PROBLEM DETAILS ->
The required output is the exact run of lines below that opens at the line with "## 4. Leu46Asp, Arg66Asn, Arg74Leu" and closes at the line with "Folding the sequences".

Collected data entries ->
..........

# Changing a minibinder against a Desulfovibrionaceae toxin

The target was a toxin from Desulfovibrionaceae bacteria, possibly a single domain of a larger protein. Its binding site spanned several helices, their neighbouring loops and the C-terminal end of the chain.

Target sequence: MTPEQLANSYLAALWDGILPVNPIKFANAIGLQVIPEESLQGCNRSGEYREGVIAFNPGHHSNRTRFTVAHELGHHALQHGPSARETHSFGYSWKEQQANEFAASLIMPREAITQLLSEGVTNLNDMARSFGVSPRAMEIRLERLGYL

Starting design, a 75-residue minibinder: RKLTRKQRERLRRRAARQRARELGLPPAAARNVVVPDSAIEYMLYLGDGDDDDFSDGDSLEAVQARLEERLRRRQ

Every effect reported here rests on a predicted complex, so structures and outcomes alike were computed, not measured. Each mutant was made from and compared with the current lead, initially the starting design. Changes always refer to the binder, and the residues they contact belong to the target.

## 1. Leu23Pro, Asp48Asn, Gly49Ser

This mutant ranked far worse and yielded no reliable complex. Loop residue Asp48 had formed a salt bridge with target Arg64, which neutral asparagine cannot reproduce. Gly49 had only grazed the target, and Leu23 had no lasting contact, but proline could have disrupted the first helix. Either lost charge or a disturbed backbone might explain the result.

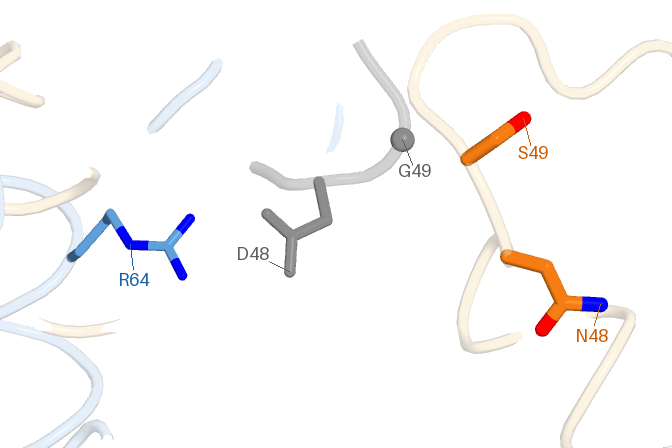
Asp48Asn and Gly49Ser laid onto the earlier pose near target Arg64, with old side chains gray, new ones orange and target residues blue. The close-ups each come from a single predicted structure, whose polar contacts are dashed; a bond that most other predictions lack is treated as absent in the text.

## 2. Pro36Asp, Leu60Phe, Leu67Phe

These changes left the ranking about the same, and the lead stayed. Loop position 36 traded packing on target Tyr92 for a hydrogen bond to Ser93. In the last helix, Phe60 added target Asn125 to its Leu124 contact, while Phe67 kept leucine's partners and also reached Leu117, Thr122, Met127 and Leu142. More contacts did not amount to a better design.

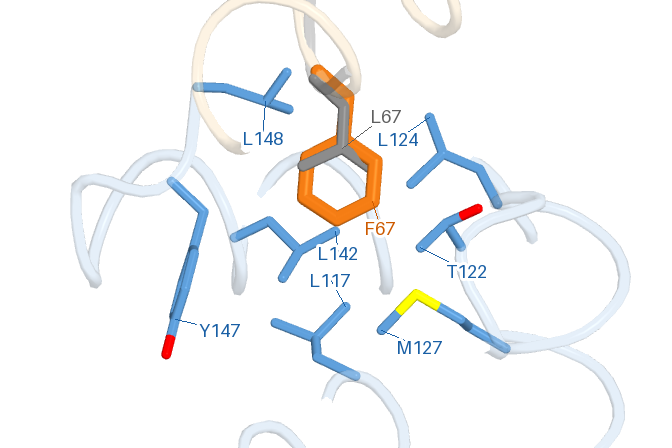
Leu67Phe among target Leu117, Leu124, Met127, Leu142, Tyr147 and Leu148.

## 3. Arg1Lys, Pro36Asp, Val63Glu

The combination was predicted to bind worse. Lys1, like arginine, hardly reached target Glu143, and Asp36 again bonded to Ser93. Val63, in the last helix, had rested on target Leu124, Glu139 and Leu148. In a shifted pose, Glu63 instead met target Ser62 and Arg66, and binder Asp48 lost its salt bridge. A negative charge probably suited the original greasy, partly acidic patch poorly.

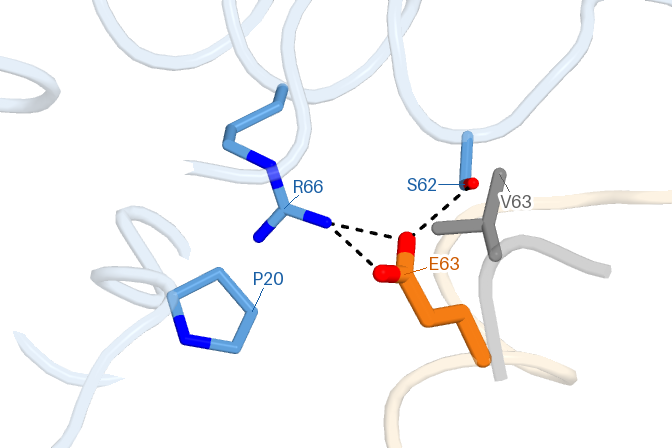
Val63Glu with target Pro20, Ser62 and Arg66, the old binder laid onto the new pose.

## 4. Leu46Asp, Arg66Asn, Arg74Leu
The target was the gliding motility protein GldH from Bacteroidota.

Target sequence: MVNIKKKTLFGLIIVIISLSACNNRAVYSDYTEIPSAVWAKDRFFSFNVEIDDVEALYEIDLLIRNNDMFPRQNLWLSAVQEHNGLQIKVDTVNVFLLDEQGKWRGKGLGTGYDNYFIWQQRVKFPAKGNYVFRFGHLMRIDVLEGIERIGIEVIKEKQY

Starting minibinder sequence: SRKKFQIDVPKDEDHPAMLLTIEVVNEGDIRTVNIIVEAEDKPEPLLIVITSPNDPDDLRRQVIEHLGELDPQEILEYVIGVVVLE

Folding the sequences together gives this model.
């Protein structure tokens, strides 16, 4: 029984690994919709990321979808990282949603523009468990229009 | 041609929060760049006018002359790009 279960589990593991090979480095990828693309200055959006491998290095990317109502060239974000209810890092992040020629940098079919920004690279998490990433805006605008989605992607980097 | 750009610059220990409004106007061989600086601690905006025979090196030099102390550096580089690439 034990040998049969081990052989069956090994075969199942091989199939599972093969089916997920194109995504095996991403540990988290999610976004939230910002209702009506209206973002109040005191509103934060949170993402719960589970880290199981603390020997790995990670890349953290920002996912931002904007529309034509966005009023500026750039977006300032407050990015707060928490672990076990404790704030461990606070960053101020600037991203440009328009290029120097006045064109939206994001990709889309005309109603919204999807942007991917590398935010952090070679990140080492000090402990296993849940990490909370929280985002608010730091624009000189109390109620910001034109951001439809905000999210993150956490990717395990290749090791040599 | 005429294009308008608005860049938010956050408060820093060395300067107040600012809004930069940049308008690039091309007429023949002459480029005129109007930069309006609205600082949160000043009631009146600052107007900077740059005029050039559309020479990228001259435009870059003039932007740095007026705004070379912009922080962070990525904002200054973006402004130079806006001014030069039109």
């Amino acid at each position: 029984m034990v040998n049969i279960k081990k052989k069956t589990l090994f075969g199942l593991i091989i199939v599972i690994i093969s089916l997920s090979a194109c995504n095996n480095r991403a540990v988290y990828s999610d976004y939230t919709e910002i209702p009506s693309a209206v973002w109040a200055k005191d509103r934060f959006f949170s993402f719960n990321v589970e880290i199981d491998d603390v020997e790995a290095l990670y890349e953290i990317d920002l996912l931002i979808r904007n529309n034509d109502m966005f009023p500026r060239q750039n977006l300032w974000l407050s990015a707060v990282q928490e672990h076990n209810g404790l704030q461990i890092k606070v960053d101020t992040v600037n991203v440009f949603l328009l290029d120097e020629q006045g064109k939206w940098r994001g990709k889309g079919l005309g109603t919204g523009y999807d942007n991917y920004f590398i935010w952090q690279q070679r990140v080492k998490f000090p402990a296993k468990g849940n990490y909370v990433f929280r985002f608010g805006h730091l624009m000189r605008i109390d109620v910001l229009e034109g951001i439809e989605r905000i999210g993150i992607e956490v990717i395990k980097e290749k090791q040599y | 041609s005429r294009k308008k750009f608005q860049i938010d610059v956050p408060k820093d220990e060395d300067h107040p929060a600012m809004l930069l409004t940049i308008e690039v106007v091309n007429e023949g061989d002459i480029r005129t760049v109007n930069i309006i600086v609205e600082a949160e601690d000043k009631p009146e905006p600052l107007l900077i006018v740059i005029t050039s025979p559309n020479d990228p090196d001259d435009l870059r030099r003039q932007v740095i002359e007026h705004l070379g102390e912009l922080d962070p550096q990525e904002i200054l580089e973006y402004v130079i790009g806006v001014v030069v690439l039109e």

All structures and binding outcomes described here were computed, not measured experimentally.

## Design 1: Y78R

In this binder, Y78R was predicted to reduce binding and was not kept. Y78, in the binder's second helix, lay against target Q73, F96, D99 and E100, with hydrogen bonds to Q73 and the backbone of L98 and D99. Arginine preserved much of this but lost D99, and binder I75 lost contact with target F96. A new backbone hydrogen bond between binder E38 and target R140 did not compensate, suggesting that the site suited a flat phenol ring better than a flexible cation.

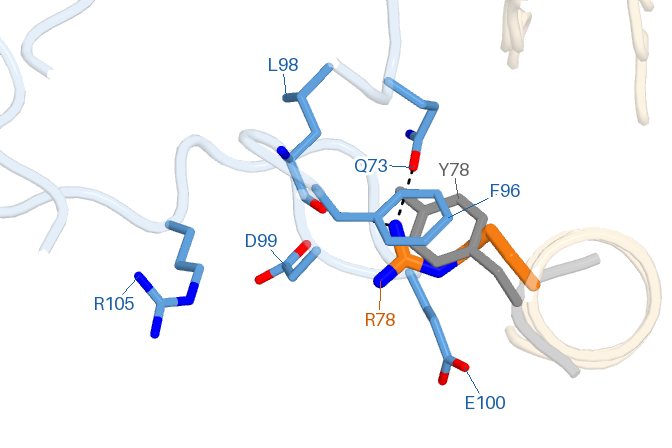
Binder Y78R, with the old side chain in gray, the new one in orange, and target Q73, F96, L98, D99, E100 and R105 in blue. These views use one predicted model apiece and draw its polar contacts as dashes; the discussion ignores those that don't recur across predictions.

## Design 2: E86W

..........

ANSWER BOX ->
## 4. Leu46Asp, Arg66Asn, Arg74Leu
The target was the gliding motility protein GldH from Bacteroidota.

Target sequence: MVNIKKKTLFGLIIVIISLSACNNRAVYSDYTEIPSAVWAKDRFFSFNVEIDDVEALYEIDLLIRNNDMFPRQNLWLSAVQEHNGLQIKVDTVNVFLLDEQGKWRGKGLGTGYDNYFIWQQRVKFPAKGNYVFRFGHLMRIDVLEGIERIGIEVIKEKQY

Starting minibinder sequence: SRKKFQIDVPKDEDHPAMLLTIEVVNEGDIRTVNIIVEAEDKPEPLLIVITSPNDPDDLRRQVIEHLGELDPQEILEYVIGVVVLE

Folding the sequences together gives this model.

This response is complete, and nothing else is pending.